Input section start
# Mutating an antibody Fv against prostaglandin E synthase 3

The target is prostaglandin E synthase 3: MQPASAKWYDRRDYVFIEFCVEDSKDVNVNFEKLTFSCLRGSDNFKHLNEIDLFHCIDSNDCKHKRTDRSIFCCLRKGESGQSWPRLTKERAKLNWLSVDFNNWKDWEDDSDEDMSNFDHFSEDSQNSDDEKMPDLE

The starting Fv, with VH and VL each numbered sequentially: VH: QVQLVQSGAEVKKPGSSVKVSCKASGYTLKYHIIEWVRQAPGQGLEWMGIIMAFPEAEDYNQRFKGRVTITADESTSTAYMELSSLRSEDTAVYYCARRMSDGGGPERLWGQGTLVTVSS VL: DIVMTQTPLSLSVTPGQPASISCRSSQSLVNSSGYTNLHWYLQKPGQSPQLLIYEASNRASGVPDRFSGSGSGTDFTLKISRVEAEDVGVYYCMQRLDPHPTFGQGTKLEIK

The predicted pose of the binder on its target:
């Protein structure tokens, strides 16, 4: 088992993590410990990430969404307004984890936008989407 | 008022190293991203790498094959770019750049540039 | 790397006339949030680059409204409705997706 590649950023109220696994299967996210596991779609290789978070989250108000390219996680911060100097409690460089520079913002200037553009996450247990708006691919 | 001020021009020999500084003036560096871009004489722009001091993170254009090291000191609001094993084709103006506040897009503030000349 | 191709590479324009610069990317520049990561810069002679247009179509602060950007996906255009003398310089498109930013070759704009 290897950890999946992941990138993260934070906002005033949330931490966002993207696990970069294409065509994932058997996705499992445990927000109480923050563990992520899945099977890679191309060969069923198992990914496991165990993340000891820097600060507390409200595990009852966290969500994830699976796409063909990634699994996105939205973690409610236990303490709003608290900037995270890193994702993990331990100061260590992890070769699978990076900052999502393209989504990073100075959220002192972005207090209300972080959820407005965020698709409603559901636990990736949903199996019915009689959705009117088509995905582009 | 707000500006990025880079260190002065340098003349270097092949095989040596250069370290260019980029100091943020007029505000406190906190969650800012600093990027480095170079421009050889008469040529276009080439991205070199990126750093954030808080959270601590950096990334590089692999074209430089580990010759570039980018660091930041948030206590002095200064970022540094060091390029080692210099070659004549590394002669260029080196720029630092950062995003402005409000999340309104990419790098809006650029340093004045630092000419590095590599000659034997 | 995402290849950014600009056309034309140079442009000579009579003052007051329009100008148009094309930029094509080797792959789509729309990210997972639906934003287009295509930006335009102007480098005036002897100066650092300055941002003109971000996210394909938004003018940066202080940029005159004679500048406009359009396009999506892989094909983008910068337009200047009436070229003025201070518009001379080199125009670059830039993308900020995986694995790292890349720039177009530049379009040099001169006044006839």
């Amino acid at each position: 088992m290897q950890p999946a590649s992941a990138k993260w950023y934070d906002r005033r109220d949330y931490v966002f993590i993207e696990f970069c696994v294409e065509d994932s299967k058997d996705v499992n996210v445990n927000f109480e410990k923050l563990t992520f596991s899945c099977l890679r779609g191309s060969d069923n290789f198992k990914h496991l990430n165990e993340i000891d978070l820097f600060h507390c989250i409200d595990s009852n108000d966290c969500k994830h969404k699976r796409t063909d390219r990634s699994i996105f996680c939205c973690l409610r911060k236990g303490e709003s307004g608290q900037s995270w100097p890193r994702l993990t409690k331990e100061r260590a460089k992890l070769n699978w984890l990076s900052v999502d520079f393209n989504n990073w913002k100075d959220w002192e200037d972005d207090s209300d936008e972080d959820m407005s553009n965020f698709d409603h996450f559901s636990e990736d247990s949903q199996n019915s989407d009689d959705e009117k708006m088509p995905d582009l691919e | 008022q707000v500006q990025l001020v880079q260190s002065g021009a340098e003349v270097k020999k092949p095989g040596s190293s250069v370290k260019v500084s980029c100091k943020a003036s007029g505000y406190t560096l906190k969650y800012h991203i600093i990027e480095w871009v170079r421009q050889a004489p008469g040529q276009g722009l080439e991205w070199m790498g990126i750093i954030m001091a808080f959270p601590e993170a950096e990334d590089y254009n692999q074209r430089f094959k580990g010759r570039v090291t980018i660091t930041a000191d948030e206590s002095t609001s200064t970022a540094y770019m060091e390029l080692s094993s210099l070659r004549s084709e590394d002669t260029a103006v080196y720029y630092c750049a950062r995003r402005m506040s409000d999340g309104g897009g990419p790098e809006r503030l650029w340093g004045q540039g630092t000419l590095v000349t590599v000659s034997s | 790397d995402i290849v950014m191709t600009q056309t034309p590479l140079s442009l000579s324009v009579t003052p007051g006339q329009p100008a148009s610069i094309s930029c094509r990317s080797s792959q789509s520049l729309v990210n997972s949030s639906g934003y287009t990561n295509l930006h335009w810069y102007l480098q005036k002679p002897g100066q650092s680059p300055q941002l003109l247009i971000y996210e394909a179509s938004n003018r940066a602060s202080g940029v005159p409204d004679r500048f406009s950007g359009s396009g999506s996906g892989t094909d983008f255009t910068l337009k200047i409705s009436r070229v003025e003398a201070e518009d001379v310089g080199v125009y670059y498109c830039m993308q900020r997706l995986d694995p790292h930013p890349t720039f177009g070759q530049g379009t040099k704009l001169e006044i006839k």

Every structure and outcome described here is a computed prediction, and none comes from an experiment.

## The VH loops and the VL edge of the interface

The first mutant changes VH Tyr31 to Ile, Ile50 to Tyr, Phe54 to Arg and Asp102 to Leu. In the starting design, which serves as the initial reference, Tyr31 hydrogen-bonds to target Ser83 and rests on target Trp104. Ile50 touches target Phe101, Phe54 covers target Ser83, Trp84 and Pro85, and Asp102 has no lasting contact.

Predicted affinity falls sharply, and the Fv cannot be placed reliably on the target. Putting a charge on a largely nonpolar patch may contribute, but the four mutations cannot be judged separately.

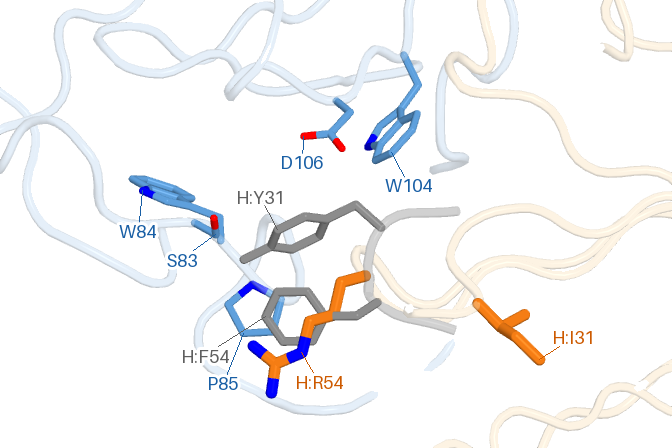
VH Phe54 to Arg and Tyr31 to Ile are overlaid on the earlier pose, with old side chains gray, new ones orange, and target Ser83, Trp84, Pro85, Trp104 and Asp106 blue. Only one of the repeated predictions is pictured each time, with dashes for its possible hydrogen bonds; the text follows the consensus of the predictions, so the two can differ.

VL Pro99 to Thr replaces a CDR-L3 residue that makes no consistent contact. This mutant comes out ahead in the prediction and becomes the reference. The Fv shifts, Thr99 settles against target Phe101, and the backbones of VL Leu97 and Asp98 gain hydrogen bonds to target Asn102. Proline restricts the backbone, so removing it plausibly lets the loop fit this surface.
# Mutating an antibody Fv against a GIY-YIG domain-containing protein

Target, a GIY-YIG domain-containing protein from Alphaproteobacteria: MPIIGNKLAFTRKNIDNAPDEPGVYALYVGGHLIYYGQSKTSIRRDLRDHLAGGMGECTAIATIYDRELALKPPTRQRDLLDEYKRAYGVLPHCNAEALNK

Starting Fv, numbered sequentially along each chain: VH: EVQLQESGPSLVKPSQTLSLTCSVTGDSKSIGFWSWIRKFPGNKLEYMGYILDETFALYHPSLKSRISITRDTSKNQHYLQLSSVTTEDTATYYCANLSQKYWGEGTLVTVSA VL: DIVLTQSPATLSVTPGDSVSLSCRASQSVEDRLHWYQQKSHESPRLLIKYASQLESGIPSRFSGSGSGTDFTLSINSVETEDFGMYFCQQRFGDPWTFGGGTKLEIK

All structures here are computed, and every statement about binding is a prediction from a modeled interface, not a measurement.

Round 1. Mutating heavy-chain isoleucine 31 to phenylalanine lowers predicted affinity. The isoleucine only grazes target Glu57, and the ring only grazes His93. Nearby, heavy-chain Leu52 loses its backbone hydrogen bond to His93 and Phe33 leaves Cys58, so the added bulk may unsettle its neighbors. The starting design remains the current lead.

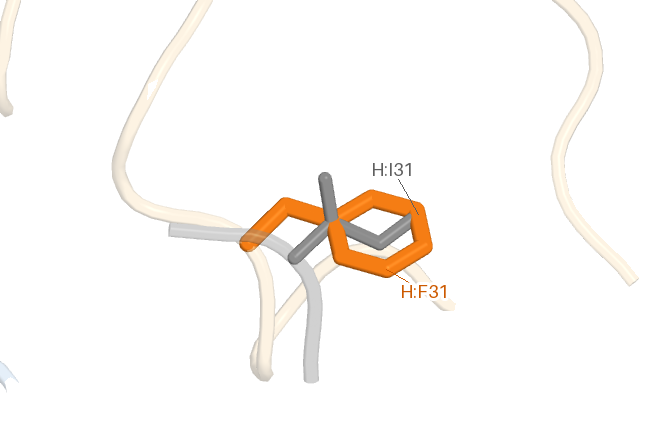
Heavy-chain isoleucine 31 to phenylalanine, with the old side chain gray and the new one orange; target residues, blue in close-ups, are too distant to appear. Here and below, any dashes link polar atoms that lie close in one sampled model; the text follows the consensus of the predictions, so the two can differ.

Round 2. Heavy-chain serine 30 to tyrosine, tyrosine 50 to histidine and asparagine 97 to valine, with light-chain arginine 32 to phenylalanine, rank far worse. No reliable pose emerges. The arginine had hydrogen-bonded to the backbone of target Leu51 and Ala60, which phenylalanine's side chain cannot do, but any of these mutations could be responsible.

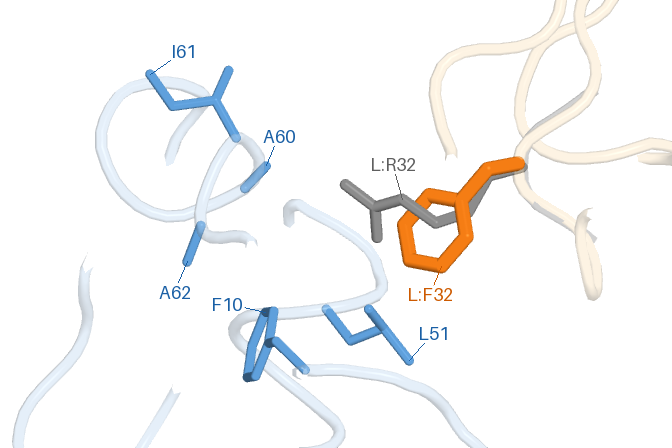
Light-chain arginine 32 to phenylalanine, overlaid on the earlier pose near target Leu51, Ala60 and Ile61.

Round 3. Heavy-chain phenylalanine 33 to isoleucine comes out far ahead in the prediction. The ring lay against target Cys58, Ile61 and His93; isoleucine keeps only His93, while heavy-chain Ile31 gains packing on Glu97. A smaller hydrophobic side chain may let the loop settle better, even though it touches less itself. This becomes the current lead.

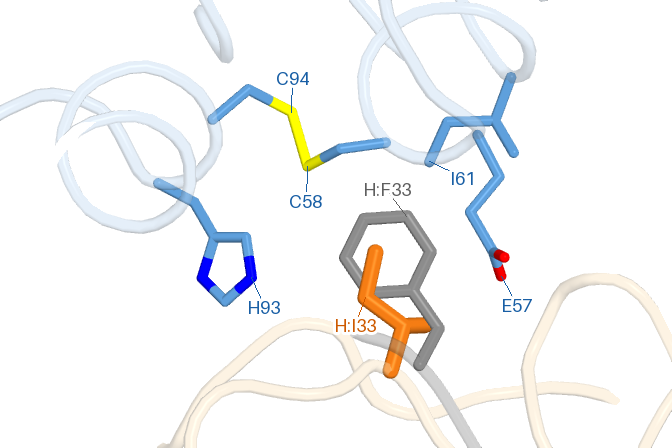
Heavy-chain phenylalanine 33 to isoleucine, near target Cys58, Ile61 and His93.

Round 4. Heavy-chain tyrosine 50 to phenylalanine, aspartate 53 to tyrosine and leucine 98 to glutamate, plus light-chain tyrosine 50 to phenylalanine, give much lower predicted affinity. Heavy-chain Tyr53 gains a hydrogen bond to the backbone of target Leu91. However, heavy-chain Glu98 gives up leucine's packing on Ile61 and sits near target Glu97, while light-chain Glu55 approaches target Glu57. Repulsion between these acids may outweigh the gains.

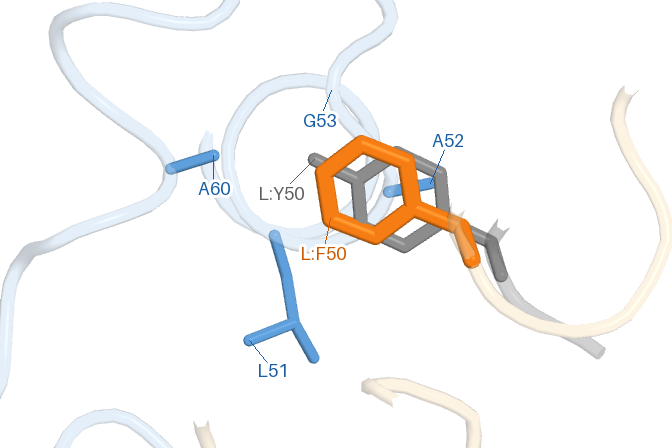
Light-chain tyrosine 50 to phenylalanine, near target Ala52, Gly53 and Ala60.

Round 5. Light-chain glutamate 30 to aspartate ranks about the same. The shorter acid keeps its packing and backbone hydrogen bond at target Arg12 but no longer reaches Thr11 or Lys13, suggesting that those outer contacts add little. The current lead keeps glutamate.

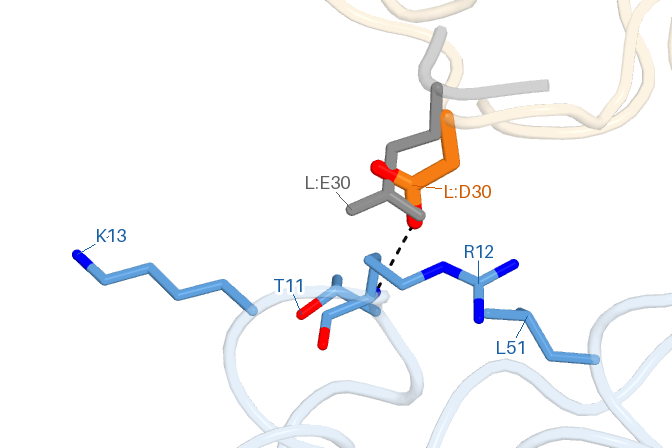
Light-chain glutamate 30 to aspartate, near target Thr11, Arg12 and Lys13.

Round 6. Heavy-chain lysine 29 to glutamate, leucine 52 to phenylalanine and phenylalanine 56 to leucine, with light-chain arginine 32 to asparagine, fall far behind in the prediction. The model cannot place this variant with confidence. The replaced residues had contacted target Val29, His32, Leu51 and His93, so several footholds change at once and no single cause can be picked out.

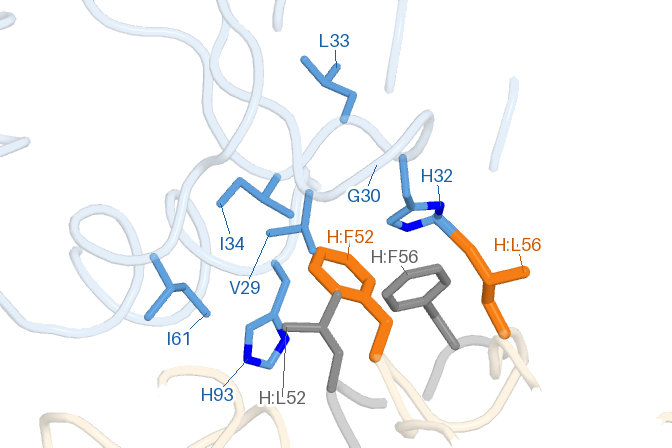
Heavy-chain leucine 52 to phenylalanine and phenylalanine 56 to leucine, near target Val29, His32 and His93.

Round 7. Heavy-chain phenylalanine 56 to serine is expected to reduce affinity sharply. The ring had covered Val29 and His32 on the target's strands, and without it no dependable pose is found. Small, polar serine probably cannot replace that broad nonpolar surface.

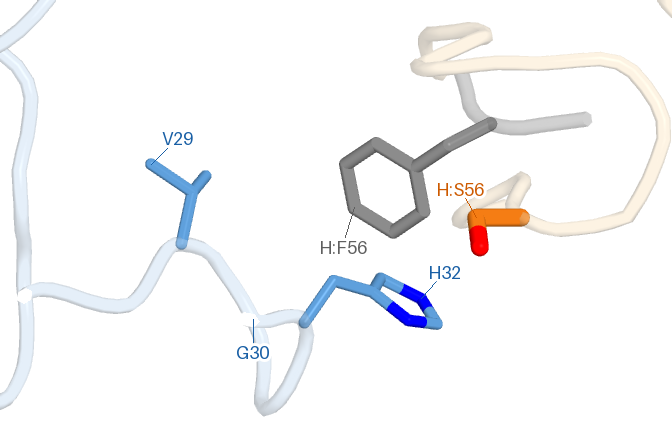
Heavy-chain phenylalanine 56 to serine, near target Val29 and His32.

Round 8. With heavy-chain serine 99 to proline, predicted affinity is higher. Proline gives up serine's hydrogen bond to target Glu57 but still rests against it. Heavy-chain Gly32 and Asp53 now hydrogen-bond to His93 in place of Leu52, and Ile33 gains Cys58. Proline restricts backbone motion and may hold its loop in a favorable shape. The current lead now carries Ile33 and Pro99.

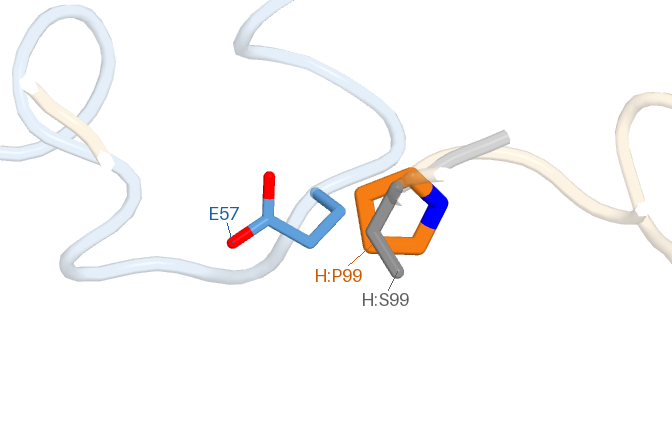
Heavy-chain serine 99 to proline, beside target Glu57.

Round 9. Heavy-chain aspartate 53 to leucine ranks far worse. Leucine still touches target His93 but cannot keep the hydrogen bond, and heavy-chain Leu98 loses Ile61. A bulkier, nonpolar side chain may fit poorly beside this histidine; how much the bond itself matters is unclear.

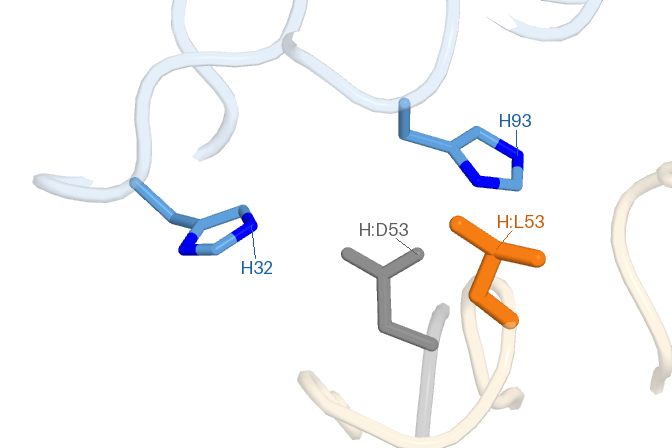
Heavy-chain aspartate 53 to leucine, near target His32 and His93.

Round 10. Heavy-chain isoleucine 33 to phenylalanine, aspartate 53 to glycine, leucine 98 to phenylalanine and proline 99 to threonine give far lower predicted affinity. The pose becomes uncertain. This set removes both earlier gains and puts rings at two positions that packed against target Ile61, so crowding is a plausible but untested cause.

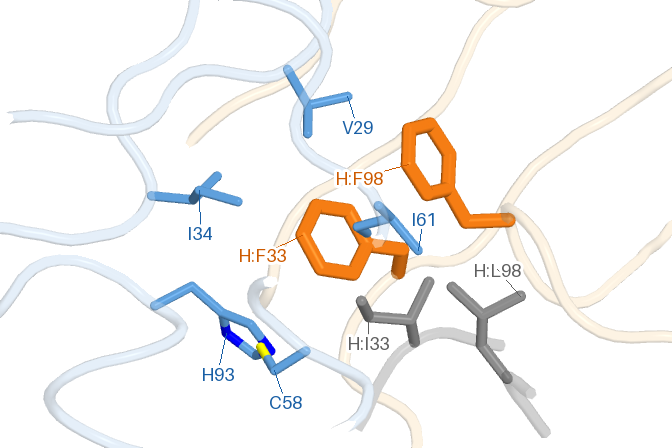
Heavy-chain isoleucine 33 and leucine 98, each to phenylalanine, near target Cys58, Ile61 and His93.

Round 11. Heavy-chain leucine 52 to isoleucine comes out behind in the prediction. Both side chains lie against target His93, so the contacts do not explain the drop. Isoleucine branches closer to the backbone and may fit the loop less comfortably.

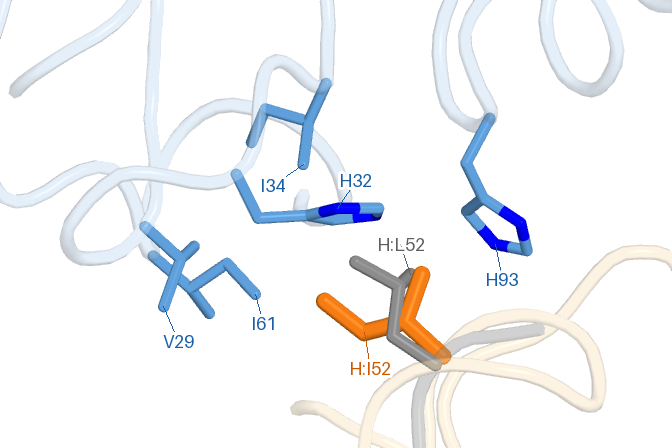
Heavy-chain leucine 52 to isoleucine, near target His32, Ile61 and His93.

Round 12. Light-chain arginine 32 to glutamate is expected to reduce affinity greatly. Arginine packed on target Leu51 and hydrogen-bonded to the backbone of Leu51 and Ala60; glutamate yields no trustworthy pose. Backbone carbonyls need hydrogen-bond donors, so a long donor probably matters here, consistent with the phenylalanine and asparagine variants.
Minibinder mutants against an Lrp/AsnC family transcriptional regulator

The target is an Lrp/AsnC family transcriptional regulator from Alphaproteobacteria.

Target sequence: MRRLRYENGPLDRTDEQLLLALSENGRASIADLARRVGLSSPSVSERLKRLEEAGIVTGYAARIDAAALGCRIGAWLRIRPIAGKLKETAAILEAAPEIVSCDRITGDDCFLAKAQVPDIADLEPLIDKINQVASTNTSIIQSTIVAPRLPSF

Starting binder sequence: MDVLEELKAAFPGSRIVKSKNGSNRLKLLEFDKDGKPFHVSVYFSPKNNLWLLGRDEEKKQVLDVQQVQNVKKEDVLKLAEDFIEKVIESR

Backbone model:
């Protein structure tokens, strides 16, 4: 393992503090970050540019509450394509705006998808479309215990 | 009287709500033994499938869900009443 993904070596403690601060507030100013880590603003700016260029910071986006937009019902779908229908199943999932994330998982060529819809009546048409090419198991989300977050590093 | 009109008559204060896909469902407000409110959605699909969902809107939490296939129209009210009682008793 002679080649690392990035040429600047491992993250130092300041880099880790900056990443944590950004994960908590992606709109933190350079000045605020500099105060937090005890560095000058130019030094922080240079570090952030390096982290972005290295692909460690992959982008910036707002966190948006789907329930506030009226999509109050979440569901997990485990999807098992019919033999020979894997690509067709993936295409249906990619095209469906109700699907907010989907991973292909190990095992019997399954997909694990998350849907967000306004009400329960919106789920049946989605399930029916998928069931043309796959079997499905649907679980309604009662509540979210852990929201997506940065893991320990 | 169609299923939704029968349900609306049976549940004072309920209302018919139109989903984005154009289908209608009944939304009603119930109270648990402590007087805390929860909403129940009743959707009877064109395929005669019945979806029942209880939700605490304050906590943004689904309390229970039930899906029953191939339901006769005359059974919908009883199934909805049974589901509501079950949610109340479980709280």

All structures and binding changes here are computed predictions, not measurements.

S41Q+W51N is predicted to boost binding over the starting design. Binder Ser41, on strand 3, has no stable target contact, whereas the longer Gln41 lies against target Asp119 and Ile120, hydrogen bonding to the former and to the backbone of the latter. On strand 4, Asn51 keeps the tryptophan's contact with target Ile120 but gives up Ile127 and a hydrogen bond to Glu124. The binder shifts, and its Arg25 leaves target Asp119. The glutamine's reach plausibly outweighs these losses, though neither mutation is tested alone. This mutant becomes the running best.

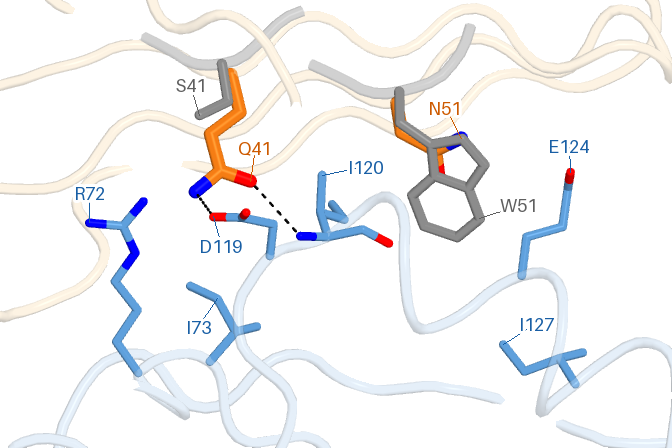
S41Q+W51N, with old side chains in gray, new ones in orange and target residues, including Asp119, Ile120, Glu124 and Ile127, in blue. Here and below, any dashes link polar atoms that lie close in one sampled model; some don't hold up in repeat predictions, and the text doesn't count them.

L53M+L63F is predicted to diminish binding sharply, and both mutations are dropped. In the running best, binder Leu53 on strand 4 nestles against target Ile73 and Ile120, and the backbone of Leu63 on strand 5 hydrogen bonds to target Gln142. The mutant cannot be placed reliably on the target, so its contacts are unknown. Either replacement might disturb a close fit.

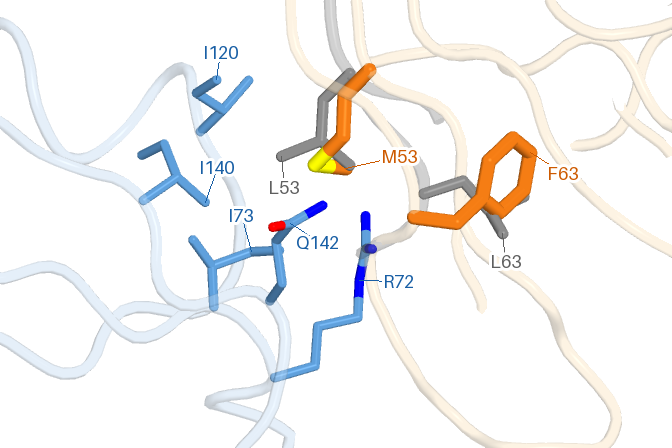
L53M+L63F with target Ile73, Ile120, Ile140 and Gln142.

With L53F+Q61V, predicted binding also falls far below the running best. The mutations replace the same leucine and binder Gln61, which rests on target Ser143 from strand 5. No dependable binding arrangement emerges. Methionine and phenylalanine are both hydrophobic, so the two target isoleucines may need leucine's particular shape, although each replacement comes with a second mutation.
Input section end
Activity:
Repeat, exactly and only, the lines from the beginning of the material through the line that contains "The target is prostaglandin".

Reply to the task:
# Mutating an antibody Fv against prostaglandin E synthase 3

The target is prostaglandin E synthase 3: MQPASAKWYDRRDYVFIEFCVEDSKDVNVNFEKLTFSCLRGSDNFKHLNEIDLFHCIDSNDCKHKRTDRSIFCCLRKGESGQSWPRLTKERAKLNWLSVDFNNWKDWEDDSDEDMSNFDHFSEDSQNSDDEKMPDLE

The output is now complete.